Ancak, hala eğitime erişemeyen engelli çocuklar bulunmaktadır. Bu çocuklar, genellikle kırsal kesimde yaşayan, yoksul ailelerden gelen veya ağır engelli olan çocuklardır.
Göçmen çocuklar, dil ve kültürel farklılıklar nedeniyle eğitimden dışlanabiliyor. Türkiye’ye göç, çocukların eğitimine olumsuz etki edebilen bir faktördür. Göçmen çocuklar, dil ve kültürel farklılıklar, uyum sorunları, ekonomik zorluklar ve ayrımcılık gibi nedenlerle eğitimden dışlanma riski altındadır. Göçmen çocuklar, genellikle Türkiye’de kullanılan dil ve kültürle aşina değildir. Bu durum, onların eğitime uyum sağlamalarını zorlaştırabilir. Örneğin, göçmen çocuklar, dersleri anlaymakta veya ödevlerini tamamlamakta zorluk yaşayabilirler.

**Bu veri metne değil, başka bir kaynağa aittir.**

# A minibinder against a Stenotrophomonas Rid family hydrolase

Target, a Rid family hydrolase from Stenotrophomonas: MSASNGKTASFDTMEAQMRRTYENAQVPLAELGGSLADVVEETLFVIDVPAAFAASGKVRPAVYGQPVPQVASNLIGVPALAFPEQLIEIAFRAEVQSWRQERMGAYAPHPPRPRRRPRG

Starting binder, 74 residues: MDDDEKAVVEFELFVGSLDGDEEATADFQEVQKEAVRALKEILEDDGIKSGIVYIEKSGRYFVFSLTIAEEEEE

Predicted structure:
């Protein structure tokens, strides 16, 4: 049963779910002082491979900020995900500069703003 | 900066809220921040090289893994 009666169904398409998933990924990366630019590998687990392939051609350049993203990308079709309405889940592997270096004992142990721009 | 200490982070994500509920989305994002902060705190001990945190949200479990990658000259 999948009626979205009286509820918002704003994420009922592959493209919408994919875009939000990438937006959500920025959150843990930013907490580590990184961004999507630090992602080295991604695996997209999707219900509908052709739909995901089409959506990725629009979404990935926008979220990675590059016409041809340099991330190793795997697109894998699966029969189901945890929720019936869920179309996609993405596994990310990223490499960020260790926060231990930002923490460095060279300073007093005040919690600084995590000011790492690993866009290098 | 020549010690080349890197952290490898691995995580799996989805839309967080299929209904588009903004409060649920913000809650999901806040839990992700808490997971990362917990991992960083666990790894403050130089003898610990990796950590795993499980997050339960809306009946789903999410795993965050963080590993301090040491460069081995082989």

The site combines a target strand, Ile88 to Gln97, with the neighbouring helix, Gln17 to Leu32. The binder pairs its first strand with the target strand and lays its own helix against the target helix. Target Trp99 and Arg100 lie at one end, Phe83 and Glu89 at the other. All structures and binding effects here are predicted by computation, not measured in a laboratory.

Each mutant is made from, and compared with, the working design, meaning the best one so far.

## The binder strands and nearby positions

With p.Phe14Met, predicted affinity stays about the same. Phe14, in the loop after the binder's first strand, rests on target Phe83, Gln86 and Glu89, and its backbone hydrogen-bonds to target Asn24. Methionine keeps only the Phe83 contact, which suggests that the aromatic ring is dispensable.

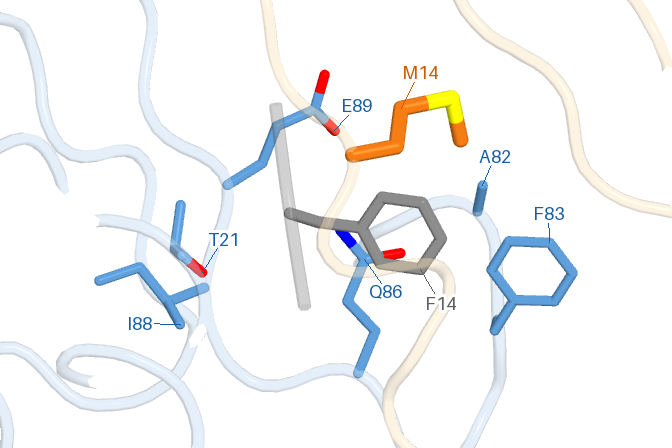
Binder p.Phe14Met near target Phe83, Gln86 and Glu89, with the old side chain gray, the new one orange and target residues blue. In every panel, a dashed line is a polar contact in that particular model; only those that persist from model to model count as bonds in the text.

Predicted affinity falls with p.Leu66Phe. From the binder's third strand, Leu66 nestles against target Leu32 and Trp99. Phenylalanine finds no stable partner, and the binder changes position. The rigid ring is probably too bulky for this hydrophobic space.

Eğitimden dışlanmayı azaltmak için yapılması gerekenler arasında şunlar yer alıyor:
Yoksul ailelere, çocuklarını okula göndermeleri için destek sağlanmalı.
Yoksul aile çocuklarının eğitime katılmasını sağlamak için alınabilecek bazı özel tedbirler şunlardır:
Okuryazarlık ve matematik becerilerine sahip olmayan çocuklar, ilkokulda daha fazla zorluk yaşar. Bu nedenle, yoksul aile çocuklarının okul öncesi eğitime erişimini kolaylaştırmak, onların eğitim başarılarını artırmaya yardımcı olacaktır.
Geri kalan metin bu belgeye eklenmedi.